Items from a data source
[Start of section]

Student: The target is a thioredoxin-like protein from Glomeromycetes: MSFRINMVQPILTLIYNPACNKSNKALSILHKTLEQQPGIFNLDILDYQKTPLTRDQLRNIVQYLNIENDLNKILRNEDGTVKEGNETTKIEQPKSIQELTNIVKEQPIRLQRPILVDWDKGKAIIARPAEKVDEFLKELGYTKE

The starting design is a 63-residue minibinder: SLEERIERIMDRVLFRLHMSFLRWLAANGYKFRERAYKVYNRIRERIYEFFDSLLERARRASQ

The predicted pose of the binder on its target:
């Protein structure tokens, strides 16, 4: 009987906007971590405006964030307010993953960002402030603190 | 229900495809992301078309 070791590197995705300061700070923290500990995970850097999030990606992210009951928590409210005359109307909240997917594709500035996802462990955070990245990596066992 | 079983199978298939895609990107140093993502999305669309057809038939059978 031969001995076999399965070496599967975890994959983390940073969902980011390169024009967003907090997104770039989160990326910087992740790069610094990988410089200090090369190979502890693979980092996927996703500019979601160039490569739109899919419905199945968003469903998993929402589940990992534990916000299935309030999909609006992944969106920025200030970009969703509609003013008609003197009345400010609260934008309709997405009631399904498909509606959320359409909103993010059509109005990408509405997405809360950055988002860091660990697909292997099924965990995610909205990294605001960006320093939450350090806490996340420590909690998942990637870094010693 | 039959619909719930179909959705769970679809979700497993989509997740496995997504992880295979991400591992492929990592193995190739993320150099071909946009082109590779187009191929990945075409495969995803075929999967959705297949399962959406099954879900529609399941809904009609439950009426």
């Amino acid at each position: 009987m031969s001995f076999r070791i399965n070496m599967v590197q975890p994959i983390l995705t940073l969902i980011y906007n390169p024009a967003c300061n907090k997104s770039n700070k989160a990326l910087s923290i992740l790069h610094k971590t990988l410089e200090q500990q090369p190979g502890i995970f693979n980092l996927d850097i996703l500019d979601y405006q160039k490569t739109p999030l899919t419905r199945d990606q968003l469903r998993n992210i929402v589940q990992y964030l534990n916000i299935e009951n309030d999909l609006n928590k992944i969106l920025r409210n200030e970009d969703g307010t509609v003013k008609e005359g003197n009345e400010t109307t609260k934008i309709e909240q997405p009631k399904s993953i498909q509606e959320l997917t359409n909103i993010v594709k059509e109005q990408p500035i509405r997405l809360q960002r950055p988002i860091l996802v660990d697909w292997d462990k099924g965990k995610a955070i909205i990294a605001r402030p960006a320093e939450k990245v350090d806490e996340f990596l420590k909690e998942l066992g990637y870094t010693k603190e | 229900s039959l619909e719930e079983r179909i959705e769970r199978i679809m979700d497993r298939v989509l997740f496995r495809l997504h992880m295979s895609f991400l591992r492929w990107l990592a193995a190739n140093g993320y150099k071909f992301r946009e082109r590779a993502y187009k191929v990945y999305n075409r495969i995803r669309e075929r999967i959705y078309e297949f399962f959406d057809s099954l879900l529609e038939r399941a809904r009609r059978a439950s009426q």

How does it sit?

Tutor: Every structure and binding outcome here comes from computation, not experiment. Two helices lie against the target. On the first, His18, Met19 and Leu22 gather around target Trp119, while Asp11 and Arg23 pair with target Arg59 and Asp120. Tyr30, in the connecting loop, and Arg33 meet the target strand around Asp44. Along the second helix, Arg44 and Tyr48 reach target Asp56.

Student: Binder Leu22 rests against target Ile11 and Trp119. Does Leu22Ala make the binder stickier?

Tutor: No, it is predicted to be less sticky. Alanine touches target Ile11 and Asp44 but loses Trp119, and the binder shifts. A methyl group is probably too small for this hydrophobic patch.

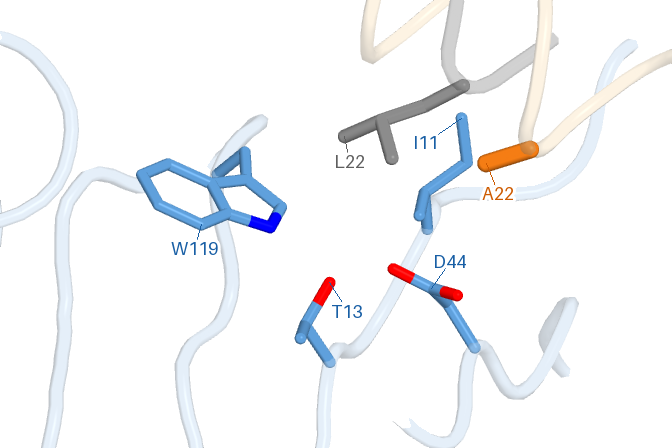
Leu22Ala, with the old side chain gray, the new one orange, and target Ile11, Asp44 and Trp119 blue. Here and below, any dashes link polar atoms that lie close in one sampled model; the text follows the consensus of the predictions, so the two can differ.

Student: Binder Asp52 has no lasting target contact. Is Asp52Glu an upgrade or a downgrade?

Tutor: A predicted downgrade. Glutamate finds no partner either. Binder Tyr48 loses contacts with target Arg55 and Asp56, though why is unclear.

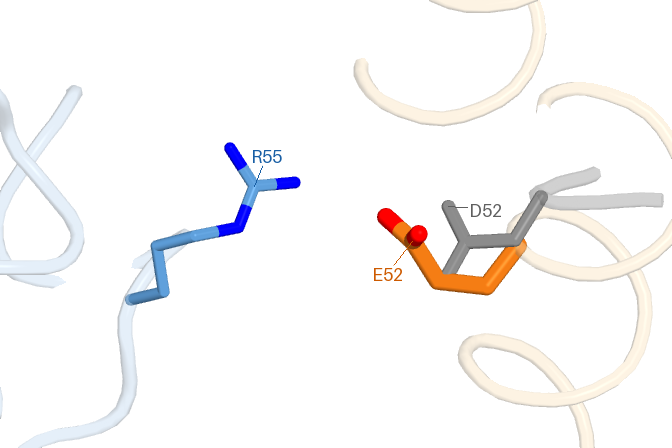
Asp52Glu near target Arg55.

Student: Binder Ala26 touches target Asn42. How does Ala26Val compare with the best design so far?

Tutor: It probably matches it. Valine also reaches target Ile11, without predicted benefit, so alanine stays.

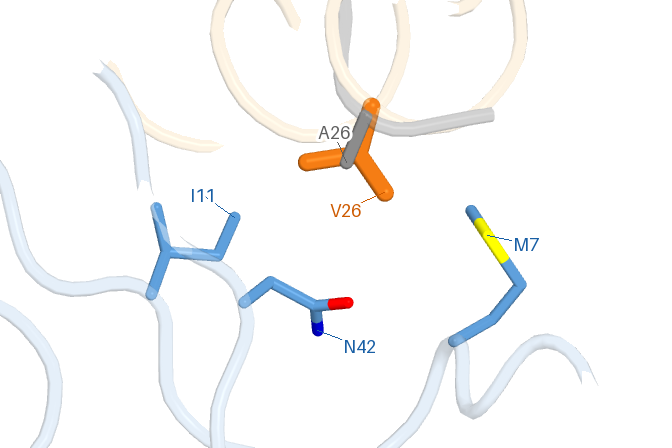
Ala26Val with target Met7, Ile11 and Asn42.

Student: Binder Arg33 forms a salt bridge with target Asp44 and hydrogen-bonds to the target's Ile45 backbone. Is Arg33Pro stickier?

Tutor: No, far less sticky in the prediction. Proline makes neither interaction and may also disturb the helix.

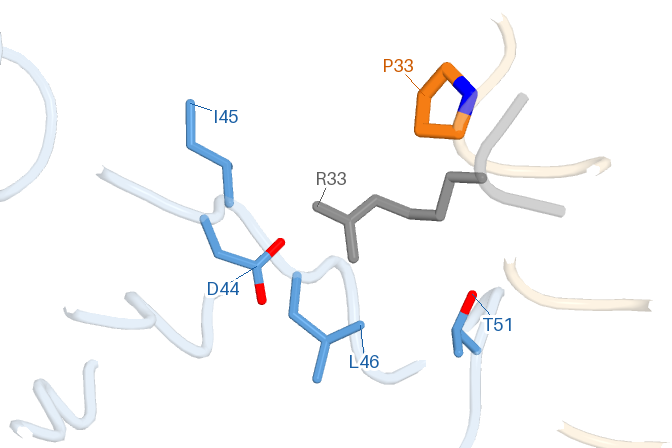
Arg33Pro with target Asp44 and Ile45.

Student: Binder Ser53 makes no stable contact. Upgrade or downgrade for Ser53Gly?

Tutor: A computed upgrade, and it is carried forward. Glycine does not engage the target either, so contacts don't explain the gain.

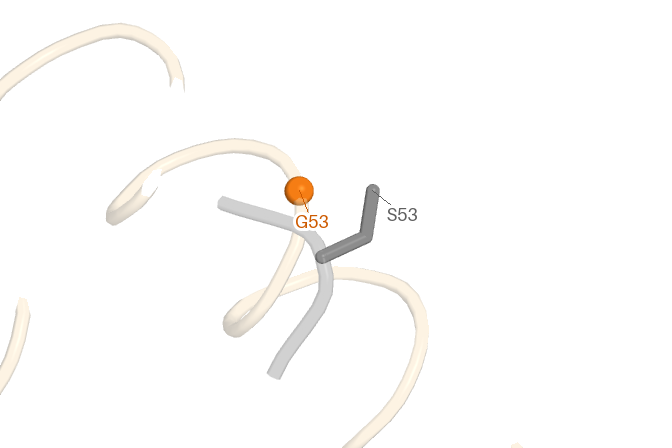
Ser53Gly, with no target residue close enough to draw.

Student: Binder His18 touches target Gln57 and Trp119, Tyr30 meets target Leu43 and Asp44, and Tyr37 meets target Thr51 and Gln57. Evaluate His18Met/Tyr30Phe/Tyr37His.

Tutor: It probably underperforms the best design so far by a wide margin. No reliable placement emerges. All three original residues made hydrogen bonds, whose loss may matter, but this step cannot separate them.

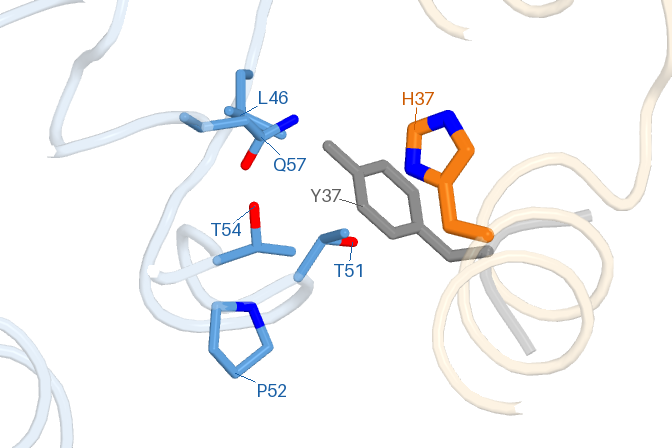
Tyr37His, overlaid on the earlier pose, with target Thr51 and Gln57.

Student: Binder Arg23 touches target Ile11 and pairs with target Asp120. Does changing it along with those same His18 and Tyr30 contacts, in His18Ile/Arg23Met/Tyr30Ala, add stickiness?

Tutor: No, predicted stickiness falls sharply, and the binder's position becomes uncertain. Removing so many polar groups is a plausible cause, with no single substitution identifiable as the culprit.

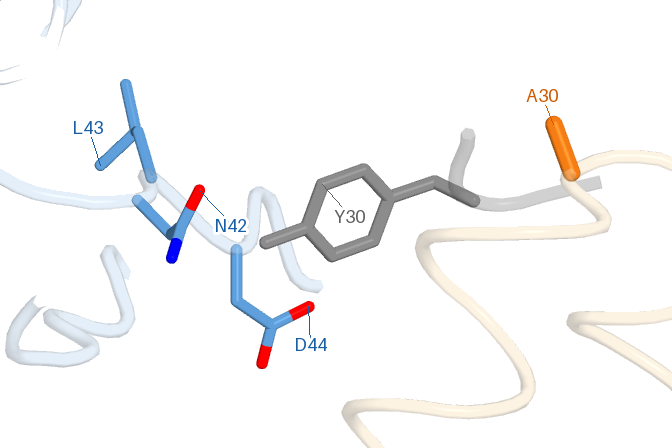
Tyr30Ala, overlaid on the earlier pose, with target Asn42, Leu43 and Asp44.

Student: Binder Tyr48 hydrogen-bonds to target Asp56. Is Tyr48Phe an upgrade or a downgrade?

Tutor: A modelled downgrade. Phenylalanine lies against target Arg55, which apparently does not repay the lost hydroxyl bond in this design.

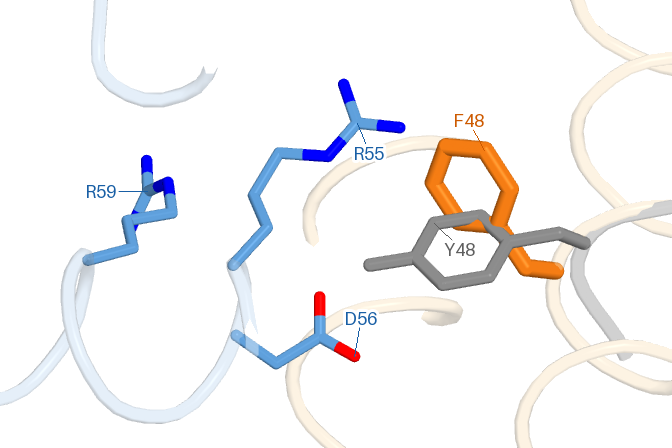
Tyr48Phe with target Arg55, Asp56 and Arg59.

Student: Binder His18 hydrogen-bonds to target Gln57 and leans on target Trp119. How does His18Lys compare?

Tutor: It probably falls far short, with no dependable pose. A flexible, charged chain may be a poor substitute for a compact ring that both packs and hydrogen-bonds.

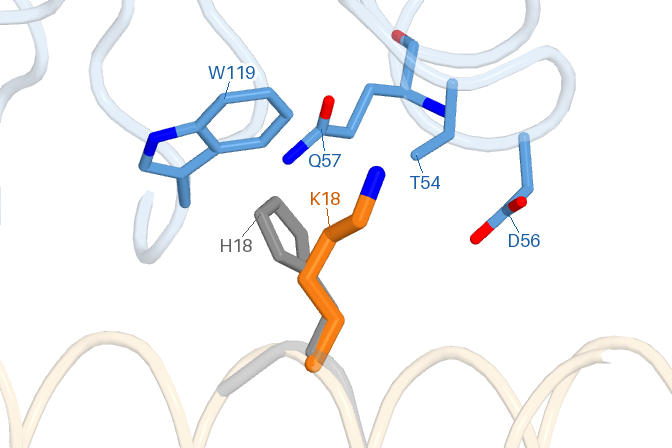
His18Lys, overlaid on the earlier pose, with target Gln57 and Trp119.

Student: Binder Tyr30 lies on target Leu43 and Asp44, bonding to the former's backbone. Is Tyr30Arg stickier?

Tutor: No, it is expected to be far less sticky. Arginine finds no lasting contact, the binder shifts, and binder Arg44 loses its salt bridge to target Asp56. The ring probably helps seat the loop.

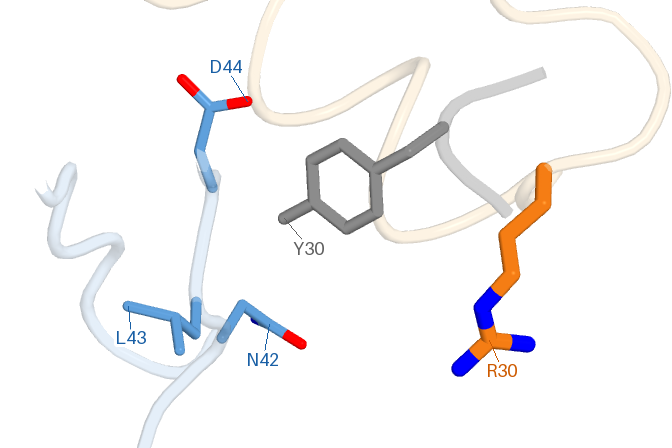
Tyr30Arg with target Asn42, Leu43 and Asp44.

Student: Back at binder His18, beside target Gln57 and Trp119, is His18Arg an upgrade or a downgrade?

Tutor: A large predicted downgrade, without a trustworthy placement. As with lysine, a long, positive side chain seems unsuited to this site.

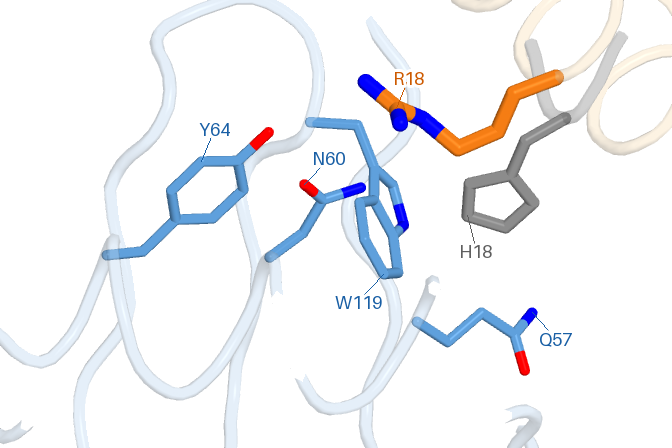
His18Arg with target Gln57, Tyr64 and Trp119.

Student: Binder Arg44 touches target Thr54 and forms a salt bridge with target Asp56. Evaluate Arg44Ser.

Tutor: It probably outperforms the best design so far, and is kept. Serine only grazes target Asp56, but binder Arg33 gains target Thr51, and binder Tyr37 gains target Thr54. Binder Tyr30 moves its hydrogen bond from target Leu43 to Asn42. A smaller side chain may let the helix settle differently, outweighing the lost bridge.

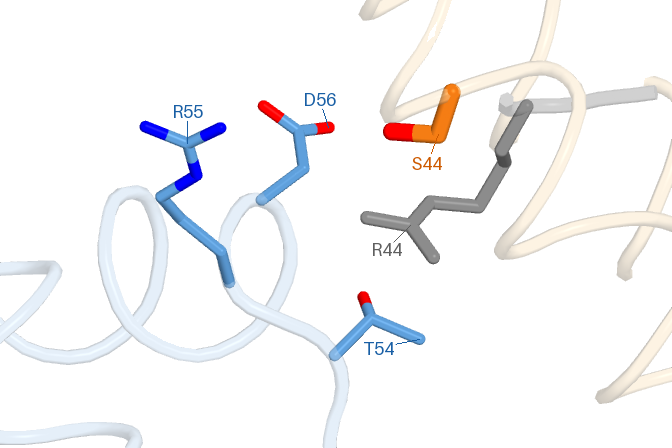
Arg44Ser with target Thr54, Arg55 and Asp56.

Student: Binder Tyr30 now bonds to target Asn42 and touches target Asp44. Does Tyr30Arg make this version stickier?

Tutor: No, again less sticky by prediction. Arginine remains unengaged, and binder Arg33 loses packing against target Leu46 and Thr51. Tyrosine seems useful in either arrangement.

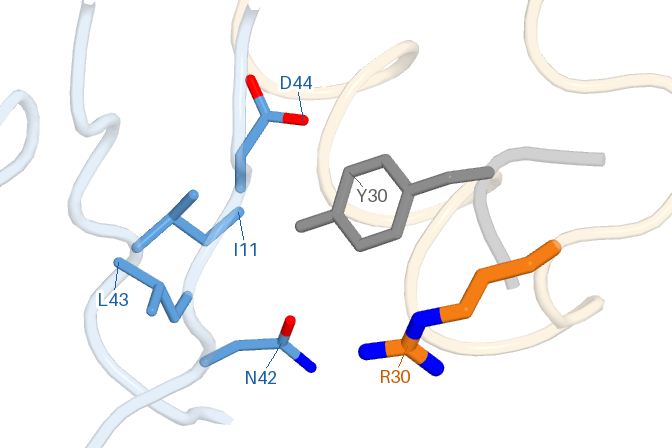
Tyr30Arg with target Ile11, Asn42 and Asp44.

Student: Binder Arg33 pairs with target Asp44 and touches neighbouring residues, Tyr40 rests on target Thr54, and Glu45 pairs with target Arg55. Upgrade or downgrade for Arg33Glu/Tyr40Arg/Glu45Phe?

[End of section]

Starting at the line containing "Student: Binder Tyr30 now" and stopping at the line containing "Tyr30Arg with target Ile11, Asn42 and Asp44.", output each line exactly as it appears above. Leave out the pictures.

Student: Binder Tyr30 now bonds to target Asn42 and touches target Asp44. Does Tyr30Arg make this version stickier?

Tutor: No, again less sticky by prediction. Arginine remains unengaged, and binder Arg33 loses packing against target Leu46 and Thr51. Tyrosine seems useful in either arrangement.

Tyr30Arg with target Ile11, Asn42 and Asp44.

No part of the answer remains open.